Return exactly the lines of the data below, from the one that contains "Y19→F with target F66, K67 and H69." through the final line, and leave out every picture.

(Items from a dataset)
——
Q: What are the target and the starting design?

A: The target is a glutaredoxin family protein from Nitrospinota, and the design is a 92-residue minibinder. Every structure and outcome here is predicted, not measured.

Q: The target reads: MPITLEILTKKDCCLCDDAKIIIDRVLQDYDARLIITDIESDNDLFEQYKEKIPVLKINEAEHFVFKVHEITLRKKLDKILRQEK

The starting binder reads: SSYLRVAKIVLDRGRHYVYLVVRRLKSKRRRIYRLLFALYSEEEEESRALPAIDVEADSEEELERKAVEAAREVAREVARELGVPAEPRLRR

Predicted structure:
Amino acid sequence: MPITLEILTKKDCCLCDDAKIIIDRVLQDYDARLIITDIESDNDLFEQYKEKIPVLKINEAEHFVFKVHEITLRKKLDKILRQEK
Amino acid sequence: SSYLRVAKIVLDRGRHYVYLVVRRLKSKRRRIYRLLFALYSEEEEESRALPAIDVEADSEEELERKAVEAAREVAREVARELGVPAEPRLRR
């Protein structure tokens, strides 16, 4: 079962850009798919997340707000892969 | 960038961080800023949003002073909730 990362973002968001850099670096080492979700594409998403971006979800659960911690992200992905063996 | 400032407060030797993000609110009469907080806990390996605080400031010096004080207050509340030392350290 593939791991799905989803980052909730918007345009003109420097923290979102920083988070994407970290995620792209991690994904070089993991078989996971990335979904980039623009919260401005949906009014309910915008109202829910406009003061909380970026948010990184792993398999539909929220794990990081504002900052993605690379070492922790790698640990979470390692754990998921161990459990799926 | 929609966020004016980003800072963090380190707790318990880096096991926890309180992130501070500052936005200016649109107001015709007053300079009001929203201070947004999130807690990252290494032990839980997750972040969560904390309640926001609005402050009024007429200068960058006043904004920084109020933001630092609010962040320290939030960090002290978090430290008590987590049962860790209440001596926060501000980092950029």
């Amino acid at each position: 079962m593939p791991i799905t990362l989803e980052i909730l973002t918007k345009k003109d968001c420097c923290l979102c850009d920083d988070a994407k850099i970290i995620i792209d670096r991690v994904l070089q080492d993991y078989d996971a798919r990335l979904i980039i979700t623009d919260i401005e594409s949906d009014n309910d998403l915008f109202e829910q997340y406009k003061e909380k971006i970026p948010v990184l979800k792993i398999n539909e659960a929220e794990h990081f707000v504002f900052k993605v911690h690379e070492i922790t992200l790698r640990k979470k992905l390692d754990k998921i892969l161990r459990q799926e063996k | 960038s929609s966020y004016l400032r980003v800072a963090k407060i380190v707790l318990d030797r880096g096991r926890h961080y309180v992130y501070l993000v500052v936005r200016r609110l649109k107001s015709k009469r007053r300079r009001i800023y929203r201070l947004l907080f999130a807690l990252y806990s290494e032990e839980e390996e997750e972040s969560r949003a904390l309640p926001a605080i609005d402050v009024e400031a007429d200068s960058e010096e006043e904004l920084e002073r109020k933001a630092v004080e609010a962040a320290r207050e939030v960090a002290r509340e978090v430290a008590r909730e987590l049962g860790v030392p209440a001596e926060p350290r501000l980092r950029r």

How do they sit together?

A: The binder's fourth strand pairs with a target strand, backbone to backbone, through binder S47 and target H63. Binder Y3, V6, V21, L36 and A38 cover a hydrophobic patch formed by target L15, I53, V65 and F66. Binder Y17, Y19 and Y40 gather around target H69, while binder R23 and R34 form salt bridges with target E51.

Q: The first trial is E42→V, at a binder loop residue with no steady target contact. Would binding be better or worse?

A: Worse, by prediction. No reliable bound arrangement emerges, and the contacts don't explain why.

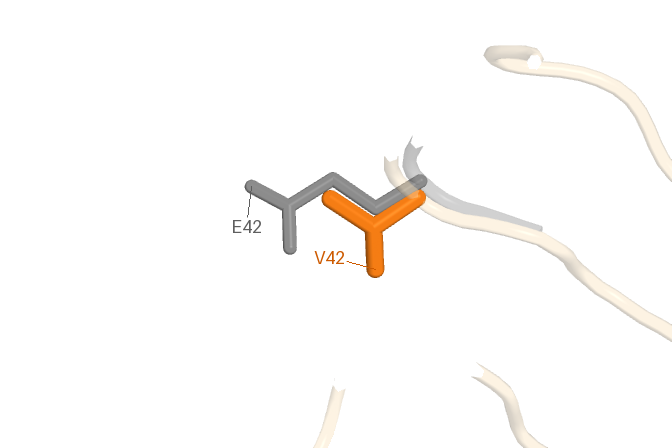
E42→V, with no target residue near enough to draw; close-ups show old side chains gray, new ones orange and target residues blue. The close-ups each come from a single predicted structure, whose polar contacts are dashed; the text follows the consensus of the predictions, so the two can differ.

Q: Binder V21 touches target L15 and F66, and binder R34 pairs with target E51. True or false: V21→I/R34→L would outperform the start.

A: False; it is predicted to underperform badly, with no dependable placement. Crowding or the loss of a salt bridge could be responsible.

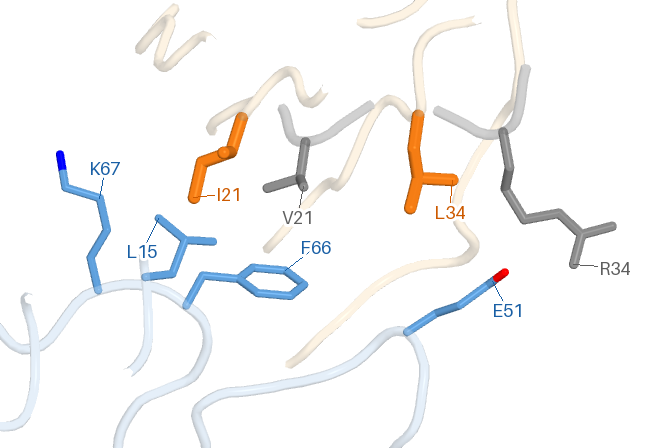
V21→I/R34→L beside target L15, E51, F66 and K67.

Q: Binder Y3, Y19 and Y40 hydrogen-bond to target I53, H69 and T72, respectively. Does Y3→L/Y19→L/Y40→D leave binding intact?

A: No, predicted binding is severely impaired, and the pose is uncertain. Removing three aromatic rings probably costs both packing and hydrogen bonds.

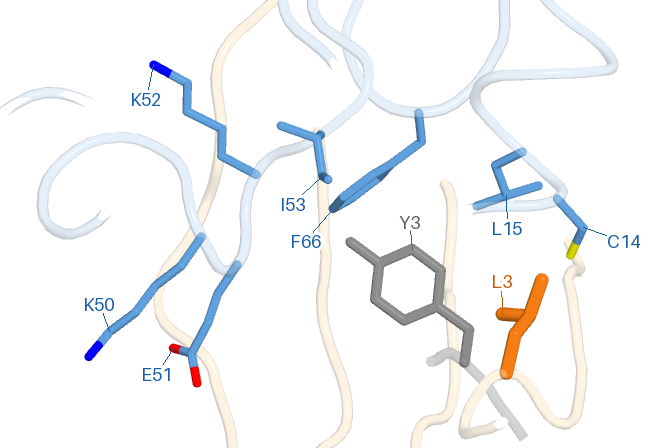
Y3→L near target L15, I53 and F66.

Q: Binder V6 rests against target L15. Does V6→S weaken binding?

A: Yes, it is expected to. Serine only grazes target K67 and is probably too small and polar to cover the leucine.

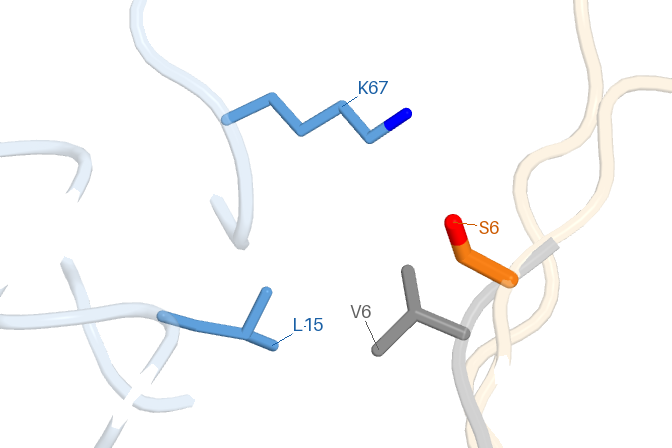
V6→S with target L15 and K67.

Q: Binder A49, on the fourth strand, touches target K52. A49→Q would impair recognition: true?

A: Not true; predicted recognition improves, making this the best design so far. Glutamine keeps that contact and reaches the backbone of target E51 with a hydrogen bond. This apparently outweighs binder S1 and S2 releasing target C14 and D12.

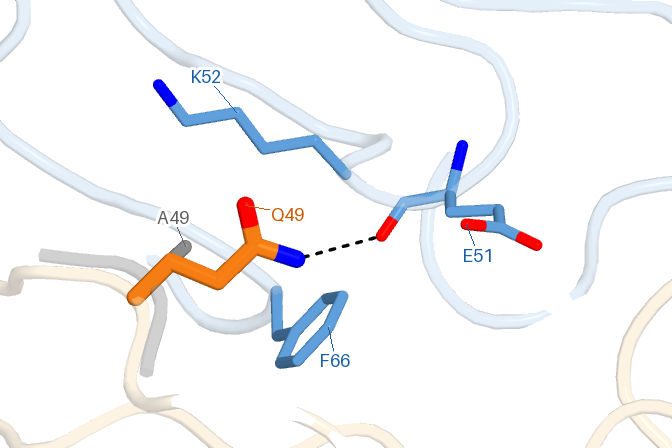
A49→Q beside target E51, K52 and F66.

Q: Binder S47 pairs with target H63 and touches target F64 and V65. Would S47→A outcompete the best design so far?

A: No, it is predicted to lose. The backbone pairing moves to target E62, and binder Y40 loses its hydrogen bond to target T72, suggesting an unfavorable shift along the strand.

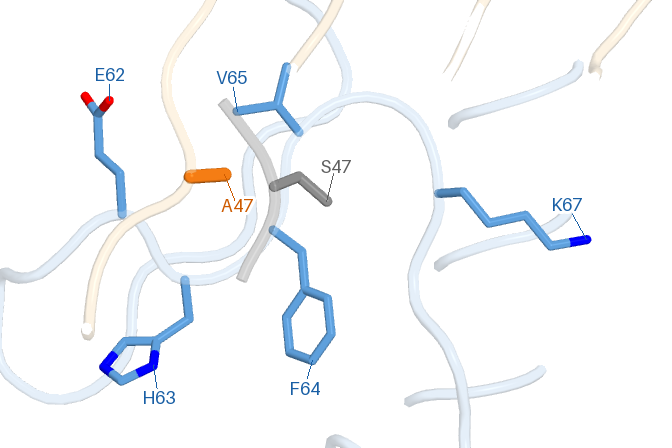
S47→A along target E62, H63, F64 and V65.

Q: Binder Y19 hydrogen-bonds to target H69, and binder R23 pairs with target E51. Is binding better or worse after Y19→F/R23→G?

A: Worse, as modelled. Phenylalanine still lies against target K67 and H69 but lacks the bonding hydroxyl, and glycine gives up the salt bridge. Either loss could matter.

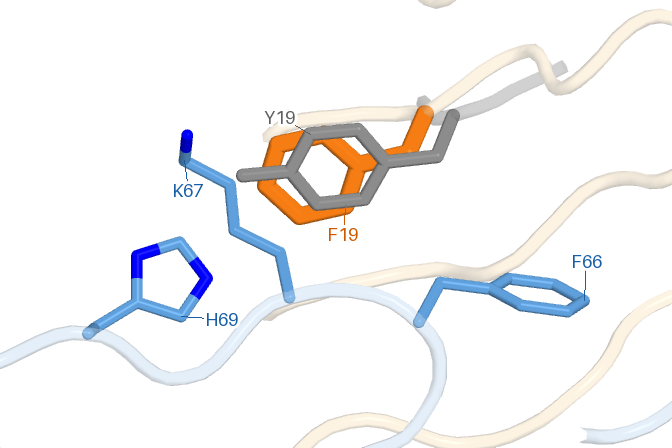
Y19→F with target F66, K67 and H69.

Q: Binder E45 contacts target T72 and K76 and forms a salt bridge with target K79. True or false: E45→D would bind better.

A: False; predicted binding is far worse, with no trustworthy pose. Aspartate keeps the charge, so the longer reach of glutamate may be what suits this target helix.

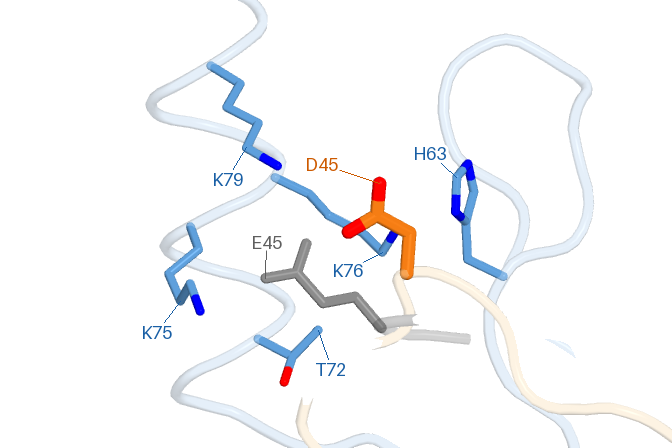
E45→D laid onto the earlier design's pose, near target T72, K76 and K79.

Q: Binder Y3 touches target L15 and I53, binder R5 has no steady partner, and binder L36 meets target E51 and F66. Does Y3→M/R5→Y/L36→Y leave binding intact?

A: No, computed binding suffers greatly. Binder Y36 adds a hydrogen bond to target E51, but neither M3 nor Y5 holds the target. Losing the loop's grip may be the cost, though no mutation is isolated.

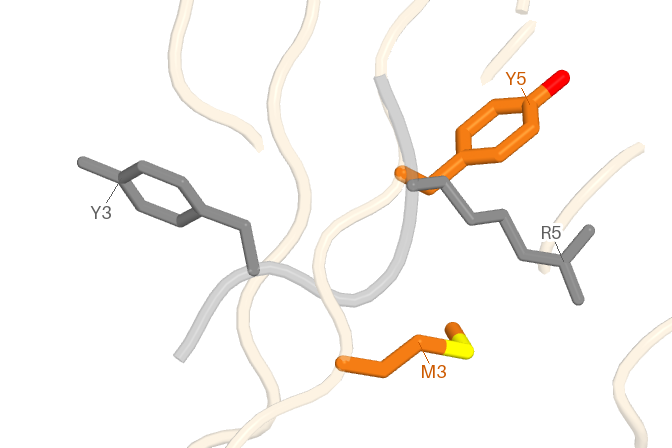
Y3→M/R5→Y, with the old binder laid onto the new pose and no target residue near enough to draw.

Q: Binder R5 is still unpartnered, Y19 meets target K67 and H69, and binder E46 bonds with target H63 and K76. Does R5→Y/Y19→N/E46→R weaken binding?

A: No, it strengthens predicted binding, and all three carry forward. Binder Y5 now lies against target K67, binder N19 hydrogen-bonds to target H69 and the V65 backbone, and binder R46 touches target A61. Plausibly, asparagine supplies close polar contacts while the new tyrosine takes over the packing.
——
**SOLVED PROBLEM**
Y19→F with target F66, K67 and H69.

Q: Binder E45 contacts target T72 and K76 and forms a salt bridge with target K79. True or false: E45→D would bind better.

A: False; predicted binding is far worse, with no trustworthy pose. Aspartate keeps the charge, so the longer reach of glutamate may be what suits this target helix.

E45→D laid onto the earlier design's pose, near target T72, K76 and K79.

Q: Binder Y3 touches target L15 and I53, binder R5 has no steady partner, and binder L36 meets target E51 and F66. Does Y3→M/R5→Y/L36→Y leave binding intact?

A: No, computed binding suffers greatly. Binder Y36 adds a hydrogen bond to target E51, but neither M3 nor Y5 holds the target. Losing the loop's grip may be the cost, though no mutation is isolated.

Y3→M/R5→Y, with the old binder laid onto the new pose and no target residue near enough to draw.

Q: Binder R5 is still unpartnered, Y19 meets target K67 and H69, and binder E46 bonds with target H63 and K76. Does R5→Y/Y19→N/E46→R weaken binding?

A: No, it strengthens predicted binding, and all three carry forward. Binder Y5 now lies against target K67, binder N19 hydrogen-bonds to target H69 and the V65 backbone, and binder R46 touches target A61. Plausibly, asparagine supplies close polar contacts while the new tyrosine takes over the packing.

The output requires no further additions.